Toronto woman Chelsea Clark recently got a creepy surprise from a stranger on Facebook after watching Netflix with her boyfriend, reports Good Housekeeping.

The message contained pictures from her boyfriend's laptop webcam of the pair in bed watching the streaming service together. There was only a short message from the hacker, using the name, “Mahmoud Abdo.”

The pair had no idea at the time they were being watched:

“We obviously had no idea it was taking place in the moment, but retroactively it was like a really, really deeply creepy feeling,” the 27-year-old told Newstalk1010. “It was very unnerving. I mean it does feel like there's someone just in your home with you.”

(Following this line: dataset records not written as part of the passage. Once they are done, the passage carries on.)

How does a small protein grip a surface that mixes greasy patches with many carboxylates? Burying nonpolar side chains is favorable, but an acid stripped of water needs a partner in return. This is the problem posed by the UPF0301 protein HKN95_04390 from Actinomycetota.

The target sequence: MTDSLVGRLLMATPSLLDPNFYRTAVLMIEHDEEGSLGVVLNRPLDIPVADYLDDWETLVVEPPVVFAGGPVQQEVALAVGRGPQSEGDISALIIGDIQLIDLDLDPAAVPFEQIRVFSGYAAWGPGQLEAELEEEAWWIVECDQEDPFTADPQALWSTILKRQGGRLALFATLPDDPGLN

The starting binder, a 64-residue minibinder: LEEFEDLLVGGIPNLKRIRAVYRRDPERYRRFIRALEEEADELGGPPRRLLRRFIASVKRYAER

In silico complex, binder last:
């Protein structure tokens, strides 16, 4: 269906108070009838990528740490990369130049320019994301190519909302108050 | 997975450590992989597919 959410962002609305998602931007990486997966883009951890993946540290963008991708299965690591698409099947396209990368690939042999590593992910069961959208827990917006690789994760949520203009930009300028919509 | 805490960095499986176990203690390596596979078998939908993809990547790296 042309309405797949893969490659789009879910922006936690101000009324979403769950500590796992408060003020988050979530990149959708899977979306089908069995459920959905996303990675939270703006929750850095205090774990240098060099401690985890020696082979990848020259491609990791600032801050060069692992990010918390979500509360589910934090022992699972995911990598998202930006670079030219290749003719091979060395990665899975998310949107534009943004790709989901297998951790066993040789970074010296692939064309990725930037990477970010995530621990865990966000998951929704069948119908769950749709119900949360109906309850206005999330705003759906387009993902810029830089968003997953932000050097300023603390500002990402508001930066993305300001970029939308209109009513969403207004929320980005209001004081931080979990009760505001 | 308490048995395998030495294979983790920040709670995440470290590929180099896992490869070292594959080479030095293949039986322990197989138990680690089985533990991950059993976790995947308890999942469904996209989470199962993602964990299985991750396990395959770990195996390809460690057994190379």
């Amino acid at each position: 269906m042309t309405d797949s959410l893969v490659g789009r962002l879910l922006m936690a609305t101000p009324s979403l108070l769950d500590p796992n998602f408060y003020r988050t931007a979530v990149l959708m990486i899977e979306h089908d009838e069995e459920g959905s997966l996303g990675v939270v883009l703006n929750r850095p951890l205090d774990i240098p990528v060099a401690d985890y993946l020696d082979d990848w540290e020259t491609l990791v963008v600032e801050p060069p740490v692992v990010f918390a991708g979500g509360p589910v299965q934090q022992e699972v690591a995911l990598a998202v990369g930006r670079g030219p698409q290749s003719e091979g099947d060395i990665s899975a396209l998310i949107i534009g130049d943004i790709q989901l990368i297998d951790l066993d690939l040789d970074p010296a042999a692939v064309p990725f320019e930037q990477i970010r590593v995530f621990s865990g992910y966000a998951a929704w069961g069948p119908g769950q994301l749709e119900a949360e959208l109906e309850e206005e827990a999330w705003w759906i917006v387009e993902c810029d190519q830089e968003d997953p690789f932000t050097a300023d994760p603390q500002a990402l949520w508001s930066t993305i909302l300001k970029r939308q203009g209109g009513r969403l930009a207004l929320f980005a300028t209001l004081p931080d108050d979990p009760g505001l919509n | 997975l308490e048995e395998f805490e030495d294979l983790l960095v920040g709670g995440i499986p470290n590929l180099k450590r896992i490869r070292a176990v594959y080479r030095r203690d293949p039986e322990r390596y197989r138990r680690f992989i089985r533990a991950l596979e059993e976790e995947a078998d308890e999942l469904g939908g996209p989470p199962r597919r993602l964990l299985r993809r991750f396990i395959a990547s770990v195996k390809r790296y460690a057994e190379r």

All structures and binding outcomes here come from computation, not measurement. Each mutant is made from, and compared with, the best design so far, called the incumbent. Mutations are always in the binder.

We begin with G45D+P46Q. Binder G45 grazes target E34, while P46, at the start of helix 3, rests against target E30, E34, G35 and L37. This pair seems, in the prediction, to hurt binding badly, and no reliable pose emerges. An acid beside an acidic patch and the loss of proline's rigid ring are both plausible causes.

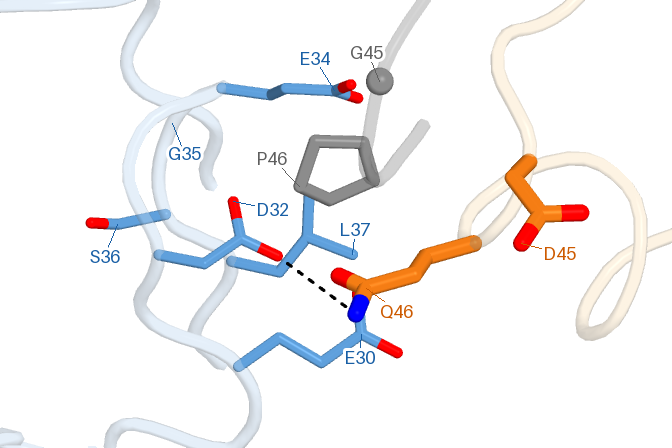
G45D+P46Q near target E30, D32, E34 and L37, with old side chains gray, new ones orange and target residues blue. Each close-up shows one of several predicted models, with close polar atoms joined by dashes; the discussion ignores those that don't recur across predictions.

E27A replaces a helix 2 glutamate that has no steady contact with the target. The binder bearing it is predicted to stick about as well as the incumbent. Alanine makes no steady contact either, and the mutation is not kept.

The Facebook message was even more creepy for Clark because her Facebook settings didn't allow contact from strangers. The images in the message show how intimately the couple's privacy was invaded:

Image Credit: Daily Buzz - Yahoo! News Canada
Screenshot/Daily Buzz - Yahoo! News Canada
Image Credit: Screenshot/Daily Buzz - Yahoo! News Canada
Screenshot/Daily Buzz - Yahoo! News Canada

Clark reported the incident to police, Yahoo! News Canada reports. The police seized the computer and are analyzing it for clues. The hacker's Facebook account has been deleted and is believed to have been fake. It's also thought that the hacker knows the couple because of the connection between her Facebook account and the images taken with her boyfriend's hacked laptop.

As reported in November 2014, it is really easy to hack into web cameras. One suggestion is to cover the camera lens on your computer or other device and close the laptop or other covering so you cannot be spied on.

Another safety tip is to change the default web camera password for those and other IP camera devices such as nanny cams, baby monitors, and home security cameras to help reduce the risk of them being easily hacked.